Start of DATA TO USE

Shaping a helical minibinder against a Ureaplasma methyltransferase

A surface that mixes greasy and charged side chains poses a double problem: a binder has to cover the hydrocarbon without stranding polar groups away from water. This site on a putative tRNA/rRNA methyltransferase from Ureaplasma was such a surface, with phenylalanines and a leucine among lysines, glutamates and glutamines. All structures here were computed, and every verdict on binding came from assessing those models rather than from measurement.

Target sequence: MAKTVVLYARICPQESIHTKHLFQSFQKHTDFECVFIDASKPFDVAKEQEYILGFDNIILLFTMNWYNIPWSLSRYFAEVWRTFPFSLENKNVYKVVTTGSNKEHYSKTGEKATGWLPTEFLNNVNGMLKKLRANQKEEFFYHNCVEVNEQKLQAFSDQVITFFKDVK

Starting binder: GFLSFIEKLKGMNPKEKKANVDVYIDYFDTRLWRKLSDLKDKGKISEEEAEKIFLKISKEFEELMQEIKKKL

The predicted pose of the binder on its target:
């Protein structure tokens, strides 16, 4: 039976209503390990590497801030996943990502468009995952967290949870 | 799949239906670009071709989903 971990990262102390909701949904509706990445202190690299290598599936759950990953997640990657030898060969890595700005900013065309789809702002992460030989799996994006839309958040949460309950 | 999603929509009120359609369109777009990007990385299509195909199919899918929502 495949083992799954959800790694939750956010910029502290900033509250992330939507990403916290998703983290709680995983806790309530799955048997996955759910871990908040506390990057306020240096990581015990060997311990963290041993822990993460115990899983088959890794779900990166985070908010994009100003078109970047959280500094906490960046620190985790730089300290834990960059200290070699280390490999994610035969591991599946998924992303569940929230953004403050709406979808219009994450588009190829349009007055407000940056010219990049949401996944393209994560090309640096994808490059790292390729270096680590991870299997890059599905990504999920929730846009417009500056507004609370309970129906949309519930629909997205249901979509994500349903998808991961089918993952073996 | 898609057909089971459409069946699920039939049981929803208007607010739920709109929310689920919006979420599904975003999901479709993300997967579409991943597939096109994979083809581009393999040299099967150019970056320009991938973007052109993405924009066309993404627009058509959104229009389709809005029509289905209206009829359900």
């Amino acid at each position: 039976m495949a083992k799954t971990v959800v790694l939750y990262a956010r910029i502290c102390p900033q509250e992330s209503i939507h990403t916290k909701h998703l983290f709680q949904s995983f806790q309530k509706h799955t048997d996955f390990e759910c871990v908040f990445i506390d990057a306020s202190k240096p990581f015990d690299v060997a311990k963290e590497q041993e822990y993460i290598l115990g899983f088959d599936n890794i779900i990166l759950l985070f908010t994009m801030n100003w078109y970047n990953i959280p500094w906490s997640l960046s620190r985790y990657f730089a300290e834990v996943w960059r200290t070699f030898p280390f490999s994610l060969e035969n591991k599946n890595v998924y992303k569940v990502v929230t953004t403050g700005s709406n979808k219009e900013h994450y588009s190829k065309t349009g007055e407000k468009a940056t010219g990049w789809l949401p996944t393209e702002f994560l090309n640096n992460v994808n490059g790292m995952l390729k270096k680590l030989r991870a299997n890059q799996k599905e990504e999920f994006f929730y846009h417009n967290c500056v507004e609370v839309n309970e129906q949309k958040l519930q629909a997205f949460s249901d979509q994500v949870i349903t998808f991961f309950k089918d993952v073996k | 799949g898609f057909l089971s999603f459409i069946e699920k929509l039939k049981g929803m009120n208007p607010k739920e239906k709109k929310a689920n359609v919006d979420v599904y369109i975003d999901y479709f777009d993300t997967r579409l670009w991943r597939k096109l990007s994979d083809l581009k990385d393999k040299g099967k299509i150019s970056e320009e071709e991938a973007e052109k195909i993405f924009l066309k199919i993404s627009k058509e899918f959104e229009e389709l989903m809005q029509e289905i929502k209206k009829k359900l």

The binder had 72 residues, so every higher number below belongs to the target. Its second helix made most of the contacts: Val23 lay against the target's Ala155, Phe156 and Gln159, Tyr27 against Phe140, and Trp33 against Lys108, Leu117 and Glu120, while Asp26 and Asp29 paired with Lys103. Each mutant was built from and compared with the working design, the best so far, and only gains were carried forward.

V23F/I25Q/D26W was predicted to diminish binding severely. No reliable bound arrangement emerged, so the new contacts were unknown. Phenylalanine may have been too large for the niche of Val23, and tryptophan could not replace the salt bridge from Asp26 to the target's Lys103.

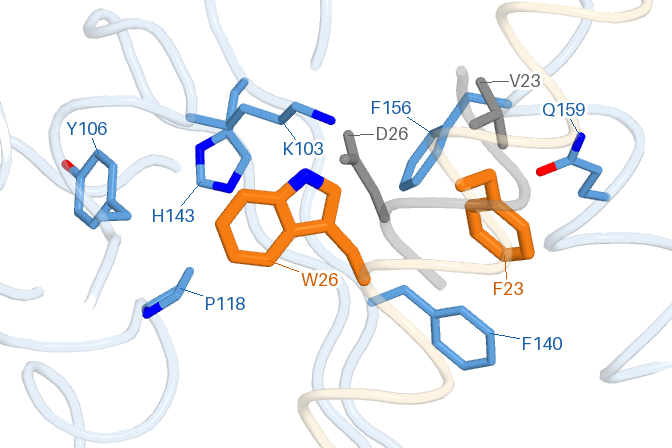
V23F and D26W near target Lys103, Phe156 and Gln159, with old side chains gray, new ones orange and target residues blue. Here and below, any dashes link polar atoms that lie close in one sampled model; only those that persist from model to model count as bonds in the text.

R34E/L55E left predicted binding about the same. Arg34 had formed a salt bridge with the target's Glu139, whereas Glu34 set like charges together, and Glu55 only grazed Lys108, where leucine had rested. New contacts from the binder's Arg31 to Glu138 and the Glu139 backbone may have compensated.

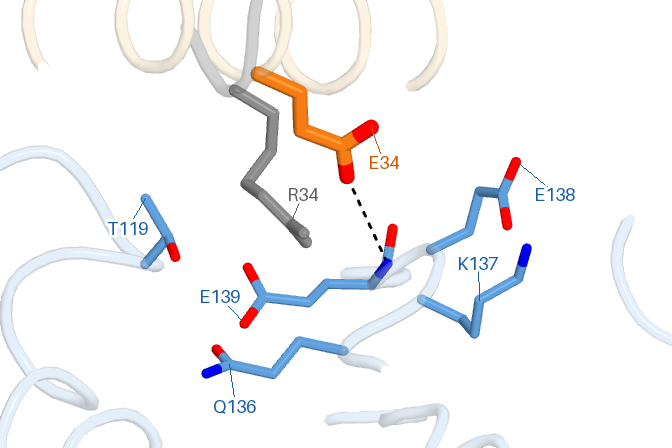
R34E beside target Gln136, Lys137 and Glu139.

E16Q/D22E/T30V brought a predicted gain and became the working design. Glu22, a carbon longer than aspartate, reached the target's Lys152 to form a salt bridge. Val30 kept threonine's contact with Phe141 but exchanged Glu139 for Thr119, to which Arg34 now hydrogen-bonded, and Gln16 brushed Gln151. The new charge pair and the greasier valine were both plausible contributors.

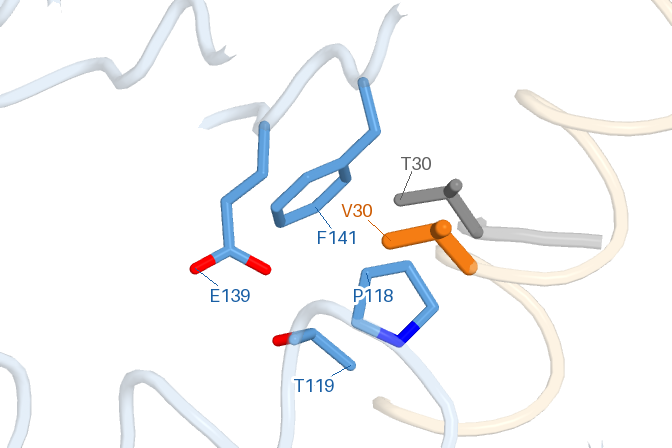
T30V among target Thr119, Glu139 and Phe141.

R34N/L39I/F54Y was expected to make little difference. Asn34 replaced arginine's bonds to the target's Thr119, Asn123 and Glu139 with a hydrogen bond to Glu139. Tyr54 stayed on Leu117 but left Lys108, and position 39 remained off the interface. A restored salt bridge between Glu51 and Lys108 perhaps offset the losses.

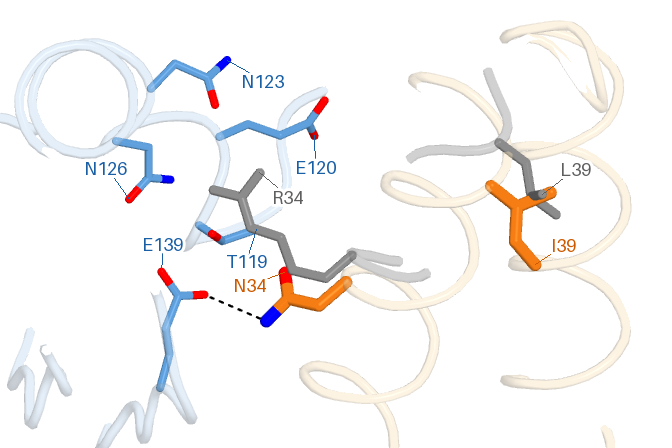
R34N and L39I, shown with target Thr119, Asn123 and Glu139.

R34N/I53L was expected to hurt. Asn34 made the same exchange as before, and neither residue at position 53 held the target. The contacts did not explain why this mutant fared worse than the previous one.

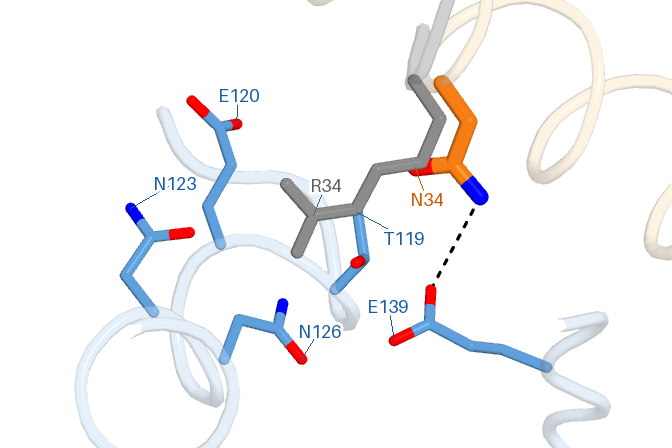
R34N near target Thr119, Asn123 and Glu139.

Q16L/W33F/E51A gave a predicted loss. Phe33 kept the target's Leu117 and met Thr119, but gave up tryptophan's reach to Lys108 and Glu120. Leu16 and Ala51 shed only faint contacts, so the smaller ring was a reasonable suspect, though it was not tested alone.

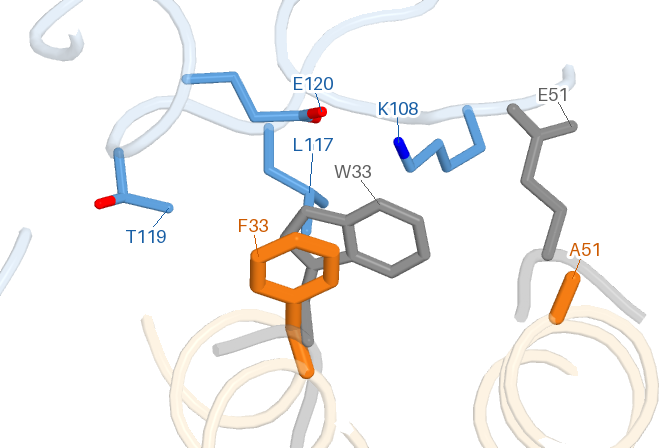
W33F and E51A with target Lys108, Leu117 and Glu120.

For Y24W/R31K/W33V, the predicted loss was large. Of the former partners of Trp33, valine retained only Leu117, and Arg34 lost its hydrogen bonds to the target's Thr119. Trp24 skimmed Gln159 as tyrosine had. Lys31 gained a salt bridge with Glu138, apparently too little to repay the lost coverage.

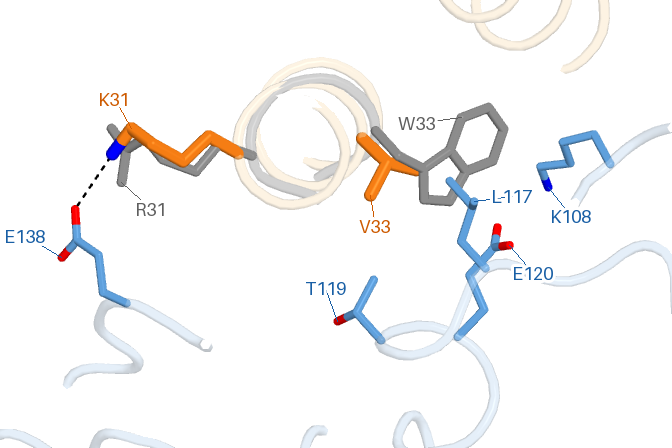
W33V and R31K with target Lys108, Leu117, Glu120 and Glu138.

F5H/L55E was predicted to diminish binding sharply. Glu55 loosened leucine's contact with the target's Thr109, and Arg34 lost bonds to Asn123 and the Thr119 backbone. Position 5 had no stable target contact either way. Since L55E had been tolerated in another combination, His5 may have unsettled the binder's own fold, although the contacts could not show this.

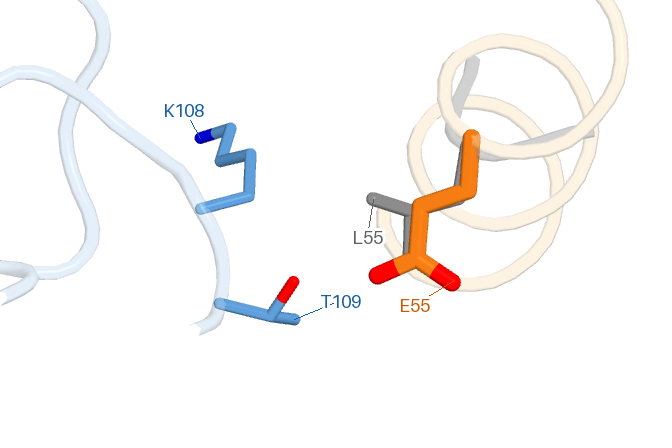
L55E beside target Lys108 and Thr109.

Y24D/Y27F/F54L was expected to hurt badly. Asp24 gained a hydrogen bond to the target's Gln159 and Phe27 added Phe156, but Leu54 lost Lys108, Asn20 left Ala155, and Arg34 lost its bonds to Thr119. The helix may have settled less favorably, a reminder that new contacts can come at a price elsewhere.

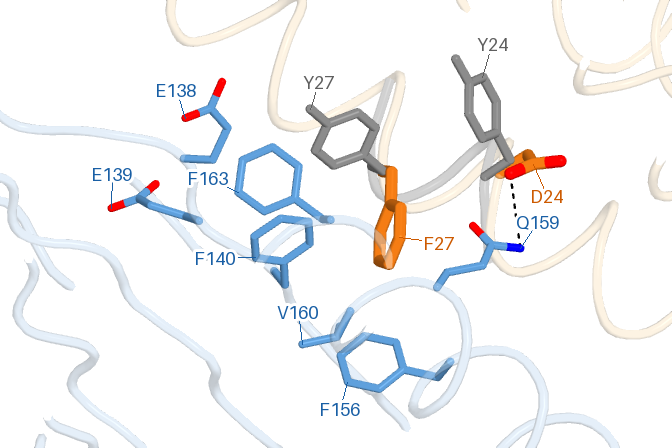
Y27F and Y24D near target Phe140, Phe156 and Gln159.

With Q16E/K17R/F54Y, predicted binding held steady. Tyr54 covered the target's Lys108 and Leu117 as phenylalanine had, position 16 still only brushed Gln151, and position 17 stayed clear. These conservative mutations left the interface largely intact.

End of DATA TO USE

_WHAT IS EXPECTED_
Would you return the entries verbatim, minus any images?

_YOUR RESPONSE_
Shaping a helical minibinder against a Ureaplasma methyltransferase

A surface that mixes greasy and charged side chains poses a double problem: a binder has to cover the hydrocarbon without stranding polar groups away from water. This site on a putative tRNA/rRNA methyltransferase from Ureaplasma was such a surface, with phenylalanines and a leucine among lysines, glutamates and glutamines. All structures here were computed, and every verdict on binding came from assessing those models rather than from measurement.

Target sequence: MAKTVVLYARICPQESIHTKHLFQSFQKHTDFECVFIDASKPFDVAKEQEYILGFDNIILLFTMNWYNIPWSLSRYFAEVWRTFPFSLENKNVYKVVTTGSNKEHYSKTGEKATGWLPTEFLNNVNGMLKKLRANQKEEFFYHNCVEVNEQKLQAFSDQVITFFKDVK

Starting binder: GFLSFIEKLKGMNPKEKKANVDVYIDYFDTRLWRKLSDLKDKGKISEEEAEKIFLKISKEFEELMQEIKKKL

The predicted pose of the binder on its target:
């Protein structure tokens, strides 16, 4: 039976209503390990590497801030996943990502468009995952967290949870 | 799949239906670009071709989903 971990990262102390909701949904509706990445202190690299290598599936759950990953997640990657030898060969890595700005900013065309789809702002992460030989799996994006839309958040949460309950 | 999603929509009120359609369109777009990007990385299509195909199919899918929502 495949083992799954959800790694939750956010910029502290900033509250992330939507990403916290998703983290709680995983806790309530799955048997996955759910871990908040506390990057306020240096990581015990060997311990963290041993822990993460115990899983088959890794779900990166985070908010994009100003078109970047959280500094906490960046620190985790730089300290834990960059200290070699280390490999994610035969591991599946998924992303569940929230953004403050709406979808219009994450588009190829349009007055407000940056010219990049949401996944393209994560090309640096994808490059790292390729270096680590991870299997890059599905990504999920929730846009417009500056507004609370309970129906949309519930629909997205249901979509994500349903998808991961089918993952073996 | 898609057909089971459409069946699920039939049981929803208007607010739920709109929310689920919006979420599904975003999901479709993300997967579409991943597939096109994979083809581009393999040299099967150019970056320009991938973007052109993405924009066309993404627009058509959104229009389709809005029509289905209206009829359900």
């Amino acid at each position: 039976m495949a083992k799954t971990v959800v790694l939750y990262a956010r910029i502290c102390p900033q509250e992330s209503i939507h990403t916290k909701h998703l983290f709680q949904s995983f806790q309530k509706h799955t048997d996955f390990e759910c871990v908040f990445i506390d990057a306020s202190k240096p990581f015990d690299v060997a311990k963290e590497q041993e822990y993460i290598l115990g899983f088959d599936n890794i779900i990166l759950l985070f908010t994009m801030n100003w078109y970047n990953i959280p500094w906490s997640l960046s620190r985790y990657f730089a300290e834990v996943w960059r200290t070699f030898p280390f490999s994610l060969e035969n591991k599946n890595v998924y992303k569940v990502v929230t953004t403050g700005s709406n979808k219009e900013h994450y588009s190829k065309t349009g007055e407000k468009a940056t010219g990049w789809l949401p996944t393209e702002f994560l090309n640096n992460v994808n490059g790292m995952l390729k270096k680590l030989r991870a299997n890059q799996k599905e990504e999920f994006f929730y846009h417009n967290c500056v507004e609370v839309n309970e129906q949309k958040l519930q629909a997205f949460s249901d979509q994500v949870i349903t998808f991961f309950k089918d993952v073996k | 799949g898609f057909l089971s999603f459409i069946e699920k929509l039939k049981g929803m009120n208007p607010k739920e239906k709109k929310a689920n359609v919006d979420v599904y369109i975003d999901y479709f777009d993300t997967r579409l670009w991943r597939k096109l990007s994979d083809l581009k990385d393999k040299g099967k299509i150019s970056e320009e071709e991938a973007e052109k195909i993405f924009l066309k199919i993404s627009k058509e899918f959104e229009e389709l989903m809005q029509e289905i929502k209206k009829k359900l």

The binder had 72 residues, so every higher number below belongs to the target. Its second helix made most of the contacts: Val23 lay against the target's Ala155, Phe156 and Gln159, Tyr27 against Phe140, and Trp33 against Lys108, Leu117 and Glu120, while Asp26 and Asp29 paired with Lys103. Each mutant was built from and compared with the working design, the best so far, and only gains were carried forward.

V23F/I25Q/D26W was predicted to diminish binding severely. No reliable bound arrangement emerged, so the new contacts were unknown. Phenylalanine may have been too large for the niche of Val23, and tryptophan could not replace the salt bridge from Asp26 to the target's Lys103.

V23F and D26W near target Lys103, Phe156 and Gln159, with old side chains gray, new ones orange and target residues blue. Here and below, any dashes link polar atoms that lie close in one sampled model; only those that persist from model to model count as bonds in the text.

R34E/L55E left predicted binding about the same. Arg34 had formed a salt bridge with the target's Glu139, whereas Glu34 set like charges together, and Glu55 only grazed Lys108, where leucine had rested. New contacts from the binder's Arg31 to Glu138 and the Glu139 backbone may have compensated.

R34E beside target Gln136, Lys137 and Glu139.

E16Q/D22E/T30V brought a predicted gain and became the working design. Glu22, a carbon longer than aspartate, reached the target's Lys152 to form a salt bridge. Val30 kept threonine's contact with Phe141 but exchanged Glu139 for Thr119, to which Arg34 now hydrogen-bonded, and Gln16 brushed Gln151. The new charge pair and the greasier valine were both plausible contributors.

T30V among target Thr119, Glu139 and Phe141.

R34N/L39I/F54Y was expected to make little difference. Asn34 replaced arginine's bonds to the target's Thr119, Asn123 and Glu139 with a hydrogen bond to Glu139. Tyr54 stayed on Leu117 but left Lys108, and position 39 remained off the interface. A restored salt bridge between Glu51 and Lys108 perhaps offset the losses.

R34N and L39I, shown with target Thr119, Asn123 and Glu139.

R34N/I53L was expected to hurt. Asn34 made the same exchange as before, and neither residue at position 53 held the target. The contacts did not explain why this mutant fared worse than the previous one.

R34N near target Thr119, Asn123 and Glu139.

Q16L/W33F/E51A gave a predicted loss. Phe33 kept the target's Leu117 and met Thr119, but gave up tryptophan's reach to Lys108 and Glu120. Leu16 and Ala51 shed only faint contacts, so the smaller ring was a reasonable suspect, though it was not tested alone.

W33F and E51A with target Lys108, Leu117 and Glu120.

For Y24W/R31K/W33V, the predicted loss was large. Of the former partners of Trp33, valine retained only Leu117, and Arg34 lost its hydrogen bonds to the target's Thr119. Trp24 skimmed Gln159 as tyrosine had. Lys31 gained a salt bridge with Glu138, apparently too little to repay the lost coverage.

W33V and R31K with target Lys108, Leu117, Glu120 and Glu138.

F5H/L55E was predicted to diminish binding sharply. Glu55 loosened leucine's contact with the target's Thr109, and Arg34 lost bonds to Asn123 and the Thr119 backbone. Position 5 had no stable target contact either way. Since L55E had been tolerated in another combination, His5 may have unsettled the binder's own fold, although the contacts could not show this.

L55E beside target Lys108 and Thr109.

Y24D/Y27F/F54L was expected to hurt badly. Asp24 gained a hydrogen bond to the target's Gln159 and Phe27 added Phe156, but Leu54 lost Lys108, Asn20 left Ala155, and Arg34 lost its bonds to Thr119. The helix may have settled less favorably, a reminder that new contacts can come at a price elsewhere.

Y27F and Y24D near target Phe140, Phe156 and Gln159.

With Q16E/K17R/F54Y, predicted binding held steady. Tyr54 covered the target's Lys108 and Leu117 as phenylalanine had, position 16 still only brushed Gln151, and position 17 stayed clear. These conservative mutations left the interface largely intact.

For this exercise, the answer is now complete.